→ What you have to do:
The listing below holds pictures; exclude them. Return exactly the lines from the one with "M39R, on binder" through the one with "## Round 4: V42Y".

→ Supplied material:

━━━━━━━━━━━━━━━━━━━━

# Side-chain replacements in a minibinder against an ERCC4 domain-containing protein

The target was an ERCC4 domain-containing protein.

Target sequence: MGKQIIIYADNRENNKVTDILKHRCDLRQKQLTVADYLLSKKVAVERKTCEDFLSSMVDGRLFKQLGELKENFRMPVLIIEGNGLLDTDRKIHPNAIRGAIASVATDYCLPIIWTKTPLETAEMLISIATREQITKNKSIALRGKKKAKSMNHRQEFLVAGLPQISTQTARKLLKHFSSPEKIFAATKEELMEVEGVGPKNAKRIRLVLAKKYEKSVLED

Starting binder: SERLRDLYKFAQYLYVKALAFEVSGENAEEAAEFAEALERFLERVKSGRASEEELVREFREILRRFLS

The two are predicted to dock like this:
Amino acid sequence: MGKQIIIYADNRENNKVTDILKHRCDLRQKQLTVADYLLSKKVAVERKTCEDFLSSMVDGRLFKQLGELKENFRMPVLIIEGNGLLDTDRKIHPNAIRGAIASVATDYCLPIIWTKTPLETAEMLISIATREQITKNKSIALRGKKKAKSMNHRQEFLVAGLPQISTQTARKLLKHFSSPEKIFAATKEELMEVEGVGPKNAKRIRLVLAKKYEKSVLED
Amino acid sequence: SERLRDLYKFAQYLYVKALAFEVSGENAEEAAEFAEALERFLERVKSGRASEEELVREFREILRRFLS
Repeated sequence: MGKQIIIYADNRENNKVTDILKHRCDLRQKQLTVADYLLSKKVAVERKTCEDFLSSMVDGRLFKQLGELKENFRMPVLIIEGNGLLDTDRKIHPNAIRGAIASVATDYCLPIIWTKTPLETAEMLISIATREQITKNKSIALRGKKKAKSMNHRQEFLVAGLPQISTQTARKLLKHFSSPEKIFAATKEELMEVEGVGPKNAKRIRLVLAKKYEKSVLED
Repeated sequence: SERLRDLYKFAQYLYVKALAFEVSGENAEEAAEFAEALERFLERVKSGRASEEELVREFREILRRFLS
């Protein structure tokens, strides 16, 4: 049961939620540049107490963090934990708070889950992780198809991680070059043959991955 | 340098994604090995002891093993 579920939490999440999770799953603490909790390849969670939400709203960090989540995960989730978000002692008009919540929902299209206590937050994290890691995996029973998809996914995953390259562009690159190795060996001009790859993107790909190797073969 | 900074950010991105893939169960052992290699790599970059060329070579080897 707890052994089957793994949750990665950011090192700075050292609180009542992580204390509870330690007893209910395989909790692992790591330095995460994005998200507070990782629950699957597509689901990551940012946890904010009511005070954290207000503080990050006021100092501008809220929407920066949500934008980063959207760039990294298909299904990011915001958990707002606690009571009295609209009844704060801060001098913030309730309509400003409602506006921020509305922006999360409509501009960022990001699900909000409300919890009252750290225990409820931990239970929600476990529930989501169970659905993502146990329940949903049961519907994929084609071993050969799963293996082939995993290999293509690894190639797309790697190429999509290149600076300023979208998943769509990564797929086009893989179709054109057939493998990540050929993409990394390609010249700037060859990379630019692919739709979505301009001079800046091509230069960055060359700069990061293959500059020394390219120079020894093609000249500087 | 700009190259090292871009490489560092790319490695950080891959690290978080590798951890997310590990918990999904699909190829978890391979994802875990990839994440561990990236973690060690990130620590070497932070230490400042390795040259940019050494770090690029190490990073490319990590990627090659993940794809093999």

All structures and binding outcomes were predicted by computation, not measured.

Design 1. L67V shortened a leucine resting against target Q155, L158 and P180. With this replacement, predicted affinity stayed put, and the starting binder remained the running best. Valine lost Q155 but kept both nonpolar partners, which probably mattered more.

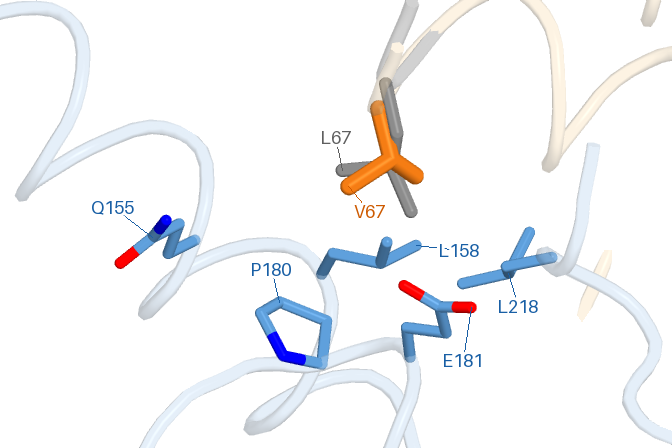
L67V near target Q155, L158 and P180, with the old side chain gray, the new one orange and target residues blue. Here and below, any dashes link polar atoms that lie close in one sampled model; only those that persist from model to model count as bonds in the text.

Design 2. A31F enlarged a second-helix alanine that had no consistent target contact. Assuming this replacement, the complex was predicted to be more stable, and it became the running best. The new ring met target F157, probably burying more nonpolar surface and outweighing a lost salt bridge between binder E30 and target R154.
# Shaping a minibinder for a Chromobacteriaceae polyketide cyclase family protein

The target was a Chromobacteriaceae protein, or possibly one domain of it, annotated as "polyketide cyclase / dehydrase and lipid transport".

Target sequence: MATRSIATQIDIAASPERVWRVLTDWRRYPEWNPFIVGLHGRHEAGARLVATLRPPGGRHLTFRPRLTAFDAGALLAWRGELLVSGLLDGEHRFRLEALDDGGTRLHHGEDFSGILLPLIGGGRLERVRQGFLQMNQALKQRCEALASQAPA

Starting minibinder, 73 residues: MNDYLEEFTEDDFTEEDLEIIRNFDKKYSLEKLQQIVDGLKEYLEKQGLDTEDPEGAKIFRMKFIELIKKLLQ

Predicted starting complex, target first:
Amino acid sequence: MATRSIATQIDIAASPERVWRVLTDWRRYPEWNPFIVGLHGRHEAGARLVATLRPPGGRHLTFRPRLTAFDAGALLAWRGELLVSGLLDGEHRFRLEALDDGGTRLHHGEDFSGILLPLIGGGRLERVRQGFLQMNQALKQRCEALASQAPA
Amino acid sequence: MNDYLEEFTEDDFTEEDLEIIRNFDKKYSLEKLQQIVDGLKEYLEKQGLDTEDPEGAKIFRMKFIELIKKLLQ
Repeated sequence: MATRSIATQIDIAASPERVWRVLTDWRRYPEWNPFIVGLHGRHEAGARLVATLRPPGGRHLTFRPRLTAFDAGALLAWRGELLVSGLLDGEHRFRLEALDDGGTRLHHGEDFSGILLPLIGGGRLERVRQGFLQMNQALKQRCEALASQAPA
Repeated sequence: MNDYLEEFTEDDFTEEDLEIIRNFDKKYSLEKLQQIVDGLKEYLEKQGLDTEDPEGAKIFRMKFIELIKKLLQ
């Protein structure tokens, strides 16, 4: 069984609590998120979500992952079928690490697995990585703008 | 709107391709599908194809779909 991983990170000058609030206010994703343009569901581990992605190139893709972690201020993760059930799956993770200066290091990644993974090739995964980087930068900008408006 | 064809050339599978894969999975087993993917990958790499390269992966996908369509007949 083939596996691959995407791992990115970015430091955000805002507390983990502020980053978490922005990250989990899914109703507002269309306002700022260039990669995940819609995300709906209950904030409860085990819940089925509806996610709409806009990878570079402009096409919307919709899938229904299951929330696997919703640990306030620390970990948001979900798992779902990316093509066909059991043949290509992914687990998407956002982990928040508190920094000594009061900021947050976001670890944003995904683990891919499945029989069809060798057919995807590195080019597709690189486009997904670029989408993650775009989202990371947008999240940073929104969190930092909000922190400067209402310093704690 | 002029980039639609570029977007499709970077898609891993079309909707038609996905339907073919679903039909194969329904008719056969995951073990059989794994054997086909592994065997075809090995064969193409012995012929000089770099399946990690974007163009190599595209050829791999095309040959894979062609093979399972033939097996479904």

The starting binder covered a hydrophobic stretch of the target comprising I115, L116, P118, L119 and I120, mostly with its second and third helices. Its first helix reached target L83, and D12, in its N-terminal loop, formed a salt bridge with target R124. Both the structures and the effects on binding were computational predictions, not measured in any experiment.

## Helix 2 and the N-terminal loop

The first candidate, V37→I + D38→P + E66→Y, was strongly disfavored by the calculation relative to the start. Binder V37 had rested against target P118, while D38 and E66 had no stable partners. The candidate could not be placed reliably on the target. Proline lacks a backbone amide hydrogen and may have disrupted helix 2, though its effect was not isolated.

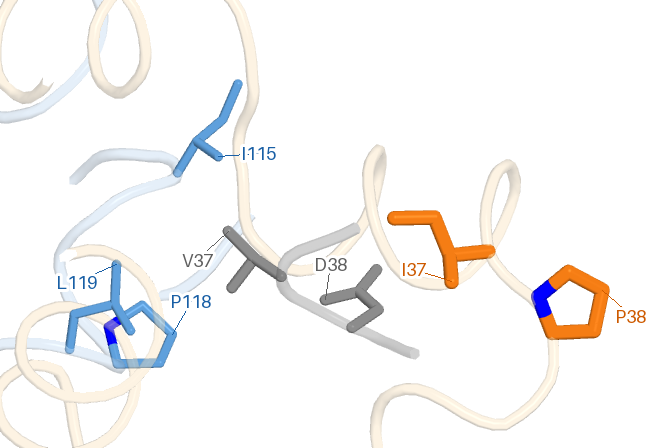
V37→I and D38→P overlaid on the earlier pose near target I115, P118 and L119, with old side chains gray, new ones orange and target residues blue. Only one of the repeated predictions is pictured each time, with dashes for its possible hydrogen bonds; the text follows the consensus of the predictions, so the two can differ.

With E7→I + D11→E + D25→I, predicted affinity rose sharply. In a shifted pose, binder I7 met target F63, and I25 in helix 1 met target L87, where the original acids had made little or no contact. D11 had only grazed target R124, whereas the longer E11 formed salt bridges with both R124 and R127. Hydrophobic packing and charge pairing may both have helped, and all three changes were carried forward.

━━━━━━━━━━━━━━━━━━━━

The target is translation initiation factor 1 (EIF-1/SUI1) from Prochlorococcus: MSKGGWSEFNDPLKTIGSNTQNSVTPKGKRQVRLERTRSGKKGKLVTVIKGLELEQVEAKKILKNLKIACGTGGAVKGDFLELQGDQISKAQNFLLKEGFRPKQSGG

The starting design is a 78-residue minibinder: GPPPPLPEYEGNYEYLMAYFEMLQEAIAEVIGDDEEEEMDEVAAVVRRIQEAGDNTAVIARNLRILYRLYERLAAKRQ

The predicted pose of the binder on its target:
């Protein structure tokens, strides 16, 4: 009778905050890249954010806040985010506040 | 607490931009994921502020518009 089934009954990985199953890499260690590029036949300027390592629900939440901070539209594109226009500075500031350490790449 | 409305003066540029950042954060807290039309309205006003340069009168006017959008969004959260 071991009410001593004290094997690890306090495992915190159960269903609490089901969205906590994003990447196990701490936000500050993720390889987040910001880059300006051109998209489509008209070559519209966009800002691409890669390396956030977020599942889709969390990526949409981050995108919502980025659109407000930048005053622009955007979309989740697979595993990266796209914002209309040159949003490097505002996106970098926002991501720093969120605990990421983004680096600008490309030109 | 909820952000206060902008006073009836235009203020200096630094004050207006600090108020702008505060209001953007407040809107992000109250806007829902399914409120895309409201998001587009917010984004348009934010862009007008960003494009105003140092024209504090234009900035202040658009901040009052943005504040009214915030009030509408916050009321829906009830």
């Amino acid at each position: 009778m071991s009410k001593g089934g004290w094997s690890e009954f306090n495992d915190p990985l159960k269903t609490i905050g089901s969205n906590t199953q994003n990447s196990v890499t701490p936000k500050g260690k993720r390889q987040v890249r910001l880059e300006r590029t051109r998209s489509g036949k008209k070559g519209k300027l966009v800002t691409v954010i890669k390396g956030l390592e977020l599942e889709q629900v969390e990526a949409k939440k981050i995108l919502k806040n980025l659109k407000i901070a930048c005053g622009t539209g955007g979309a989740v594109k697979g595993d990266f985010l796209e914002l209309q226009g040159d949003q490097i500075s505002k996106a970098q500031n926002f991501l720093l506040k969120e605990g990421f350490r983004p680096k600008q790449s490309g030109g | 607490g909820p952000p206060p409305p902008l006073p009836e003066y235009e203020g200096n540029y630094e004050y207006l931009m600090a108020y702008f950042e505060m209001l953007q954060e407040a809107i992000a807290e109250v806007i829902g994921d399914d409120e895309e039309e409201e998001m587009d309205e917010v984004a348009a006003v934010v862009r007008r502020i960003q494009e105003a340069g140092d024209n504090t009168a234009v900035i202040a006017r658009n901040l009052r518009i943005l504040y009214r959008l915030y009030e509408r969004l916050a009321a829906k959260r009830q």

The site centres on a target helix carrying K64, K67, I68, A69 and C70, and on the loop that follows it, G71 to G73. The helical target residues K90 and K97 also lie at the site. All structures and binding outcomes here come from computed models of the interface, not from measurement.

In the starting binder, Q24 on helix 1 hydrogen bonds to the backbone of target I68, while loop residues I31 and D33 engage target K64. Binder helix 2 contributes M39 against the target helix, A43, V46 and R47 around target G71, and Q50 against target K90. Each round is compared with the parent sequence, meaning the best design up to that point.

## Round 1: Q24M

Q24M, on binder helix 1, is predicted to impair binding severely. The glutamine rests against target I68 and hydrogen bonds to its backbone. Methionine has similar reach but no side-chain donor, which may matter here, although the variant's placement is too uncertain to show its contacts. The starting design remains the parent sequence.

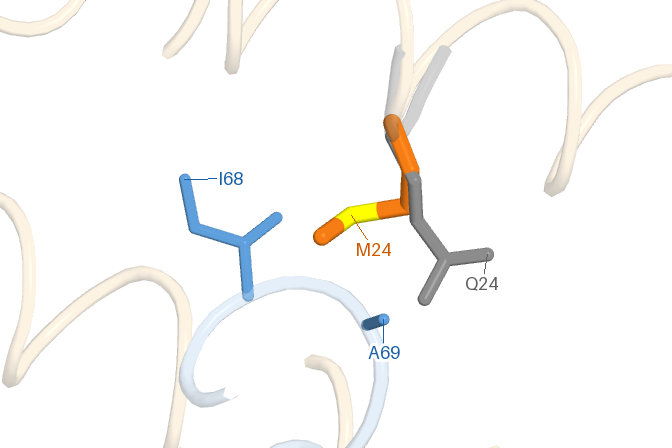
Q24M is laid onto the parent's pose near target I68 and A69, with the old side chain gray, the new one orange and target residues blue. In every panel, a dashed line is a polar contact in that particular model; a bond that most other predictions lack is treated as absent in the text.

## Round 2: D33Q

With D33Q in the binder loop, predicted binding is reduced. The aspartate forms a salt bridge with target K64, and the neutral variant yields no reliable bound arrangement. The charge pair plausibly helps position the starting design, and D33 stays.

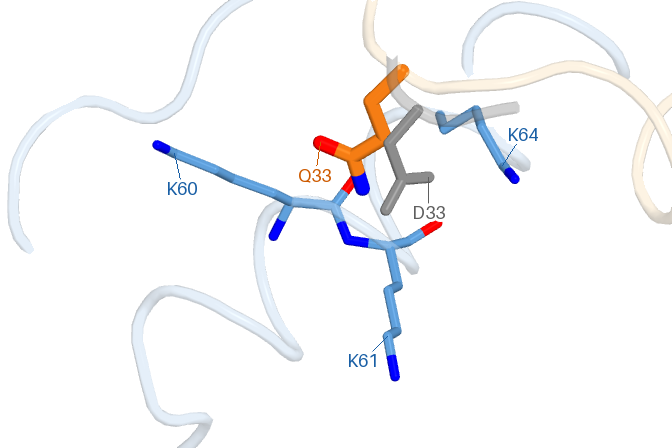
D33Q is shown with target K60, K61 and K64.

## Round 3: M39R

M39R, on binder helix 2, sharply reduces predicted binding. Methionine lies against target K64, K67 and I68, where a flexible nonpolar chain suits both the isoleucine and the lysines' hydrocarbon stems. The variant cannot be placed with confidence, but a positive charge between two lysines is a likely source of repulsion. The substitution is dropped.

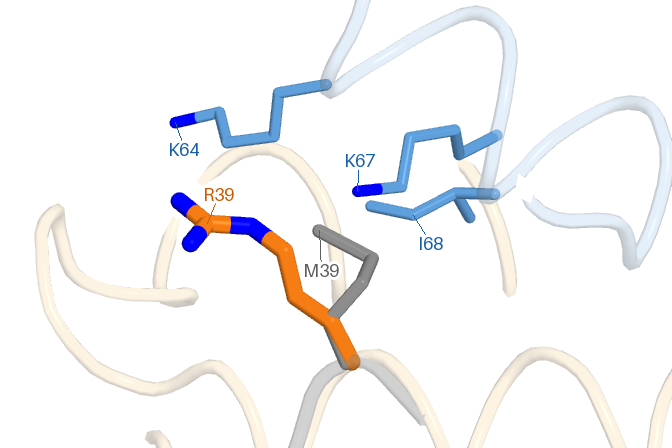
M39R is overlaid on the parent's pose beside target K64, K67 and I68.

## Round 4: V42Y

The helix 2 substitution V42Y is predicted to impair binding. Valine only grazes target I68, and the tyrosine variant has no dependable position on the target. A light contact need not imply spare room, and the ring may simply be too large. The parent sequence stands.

━━━━━━━━━━━━━━━━━━━━

→ Answer:
M39R, on binder helix 2, sharply reduces predicted binding. Methionine lies against target K64, K67 and I68, where a flexible nonpolar chain suits both the isoleucine and the lysines' hydrocarbon stems. The variant cannot be placed with confidence, but a positive charge between two lysines is a likely source of repulsion. The substitution is dropped.

M39R is overlaid on the parent's pose beside target K64, K67 and I68.

## Round 4: V42Y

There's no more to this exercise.